In Oxford in 1811, an anonymous pamphlet was distributed to every clergy man and the heads of all the colleges. It was called The Necessity of Atheism and in it one of the key points was without proof of God’s existence, how can we believe he exists. The Pamphlet was written by Percy Bysshe Shelley and though he was committing blasphemy and attacking the very existence of civilisation, Shelley was standing up against the authoritarianism of the Church. The result of his pamphlet; expulsion.
With this liberty from the Church, Shelley began a life in pursuit of a new way of living. Shelley was married to Harriet Westbrook but his heart belonged to his lover Mary Wollstonecraft Godwin. Shelley wrote to his wife claiming his ‘heart belonged to another’ and ended up running away with Mary, making him one of the pioneers in the ‘Free Love’ movement.
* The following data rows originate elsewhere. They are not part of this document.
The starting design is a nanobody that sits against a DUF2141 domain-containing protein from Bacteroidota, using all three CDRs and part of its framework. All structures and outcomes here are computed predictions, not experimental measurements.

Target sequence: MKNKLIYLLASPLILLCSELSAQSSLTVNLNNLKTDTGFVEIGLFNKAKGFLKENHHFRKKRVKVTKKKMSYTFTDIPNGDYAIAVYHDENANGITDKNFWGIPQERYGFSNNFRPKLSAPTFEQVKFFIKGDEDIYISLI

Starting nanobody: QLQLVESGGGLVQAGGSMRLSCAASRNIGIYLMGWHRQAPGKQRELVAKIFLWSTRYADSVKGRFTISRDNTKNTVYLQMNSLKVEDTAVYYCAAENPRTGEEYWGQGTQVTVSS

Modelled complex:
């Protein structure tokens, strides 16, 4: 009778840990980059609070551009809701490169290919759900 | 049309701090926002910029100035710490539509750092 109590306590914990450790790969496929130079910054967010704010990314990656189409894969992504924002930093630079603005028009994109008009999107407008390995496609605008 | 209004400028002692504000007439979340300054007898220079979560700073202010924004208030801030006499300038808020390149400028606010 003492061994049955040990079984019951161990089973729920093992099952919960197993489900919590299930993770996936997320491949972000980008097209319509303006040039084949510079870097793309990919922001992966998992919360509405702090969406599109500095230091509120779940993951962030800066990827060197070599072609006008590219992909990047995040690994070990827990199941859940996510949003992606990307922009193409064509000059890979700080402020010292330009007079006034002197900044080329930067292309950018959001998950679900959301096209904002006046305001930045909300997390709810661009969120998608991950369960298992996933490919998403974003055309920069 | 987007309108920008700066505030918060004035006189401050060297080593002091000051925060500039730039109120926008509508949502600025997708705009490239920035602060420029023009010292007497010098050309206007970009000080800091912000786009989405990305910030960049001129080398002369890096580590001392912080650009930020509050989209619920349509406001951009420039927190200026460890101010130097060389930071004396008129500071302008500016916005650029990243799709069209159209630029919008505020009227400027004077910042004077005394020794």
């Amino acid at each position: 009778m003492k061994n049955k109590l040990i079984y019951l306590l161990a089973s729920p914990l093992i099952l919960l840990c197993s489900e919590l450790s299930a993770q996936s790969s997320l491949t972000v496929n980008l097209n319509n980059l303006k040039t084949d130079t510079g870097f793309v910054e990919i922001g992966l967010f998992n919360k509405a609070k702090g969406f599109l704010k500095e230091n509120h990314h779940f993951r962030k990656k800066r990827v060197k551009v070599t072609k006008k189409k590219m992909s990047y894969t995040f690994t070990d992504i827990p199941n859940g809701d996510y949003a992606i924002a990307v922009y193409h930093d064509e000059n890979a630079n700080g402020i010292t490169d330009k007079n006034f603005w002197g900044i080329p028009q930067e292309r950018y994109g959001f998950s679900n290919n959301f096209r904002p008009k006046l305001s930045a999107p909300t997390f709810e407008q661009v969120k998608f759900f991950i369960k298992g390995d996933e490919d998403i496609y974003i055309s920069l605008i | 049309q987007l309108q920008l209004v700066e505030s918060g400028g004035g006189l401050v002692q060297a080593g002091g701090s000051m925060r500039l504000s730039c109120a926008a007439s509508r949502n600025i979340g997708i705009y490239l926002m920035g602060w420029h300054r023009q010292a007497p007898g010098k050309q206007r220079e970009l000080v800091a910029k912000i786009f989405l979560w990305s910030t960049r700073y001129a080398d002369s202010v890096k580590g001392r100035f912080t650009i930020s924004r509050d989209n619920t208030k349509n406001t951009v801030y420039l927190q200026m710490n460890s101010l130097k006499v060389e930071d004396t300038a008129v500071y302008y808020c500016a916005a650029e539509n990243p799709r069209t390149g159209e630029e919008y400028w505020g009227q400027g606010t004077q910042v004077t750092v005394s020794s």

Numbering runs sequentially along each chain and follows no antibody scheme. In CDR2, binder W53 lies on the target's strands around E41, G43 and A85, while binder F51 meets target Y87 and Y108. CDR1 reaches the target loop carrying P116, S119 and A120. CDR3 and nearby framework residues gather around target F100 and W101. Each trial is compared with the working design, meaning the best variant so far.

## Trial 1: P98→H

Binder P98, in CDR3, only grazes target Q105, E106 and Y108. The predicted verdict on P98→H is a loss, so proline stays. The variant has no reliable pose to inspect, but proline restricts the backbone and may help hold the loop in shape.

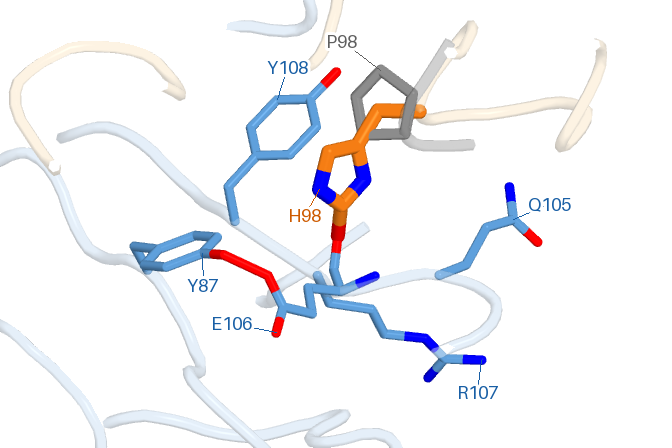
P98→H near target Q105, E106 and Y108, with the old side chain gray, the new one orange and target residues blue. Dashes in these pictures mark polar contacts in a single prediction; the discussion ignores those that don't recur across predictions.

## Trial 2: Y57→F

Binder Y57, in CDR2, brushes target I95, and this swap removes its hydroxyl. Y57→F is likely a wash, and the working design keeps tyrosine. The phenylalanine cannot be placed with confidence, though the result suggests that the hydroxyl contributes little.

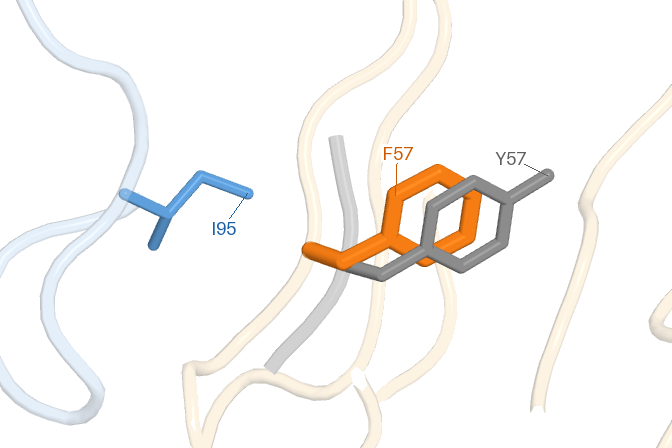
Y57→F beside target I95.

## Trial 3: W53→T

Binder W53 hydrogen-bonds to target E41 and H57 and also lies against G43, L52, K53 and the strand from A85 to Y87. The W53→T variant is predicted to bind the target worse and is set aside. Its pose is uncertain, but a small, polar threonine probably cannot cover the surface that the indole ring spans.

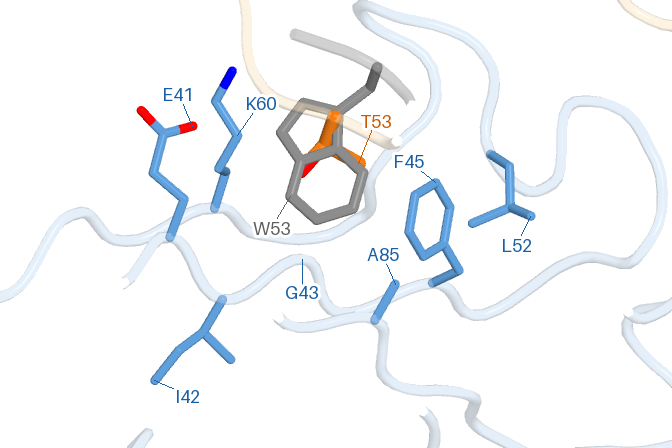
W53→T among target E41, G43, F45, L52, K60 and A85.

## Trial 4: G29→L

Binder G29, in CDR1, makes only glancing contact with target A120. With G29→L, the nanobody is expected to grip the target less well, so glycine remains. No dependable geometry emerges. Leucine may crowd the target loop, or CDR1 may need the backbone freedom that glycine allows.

Whilst thou alone, then not regarded,The … thou alone should be,
To spend years thus, and be rewarded,
As thou, sweet love, requited me
When none were near — Oh! I did wake
From torture for that moment’s sake. – To Mary Wollstonecraft Godwin
If poetry was the new religion, then the poet would be a god. This idea led Shelley into a dark place, seeing visions of phantoms all around him. He began to question the worth of his own existence, becoming haunted by his own ideas. With death, his poetry will live on in the sublime way that Keats poems did. When Percy Bysshe Shelley died, he was found on the beach with a copy of John Keats poems in his pocket. He was burned on the beach by Byron and other friends, who claimed his heart was not consumed; a final act against the church.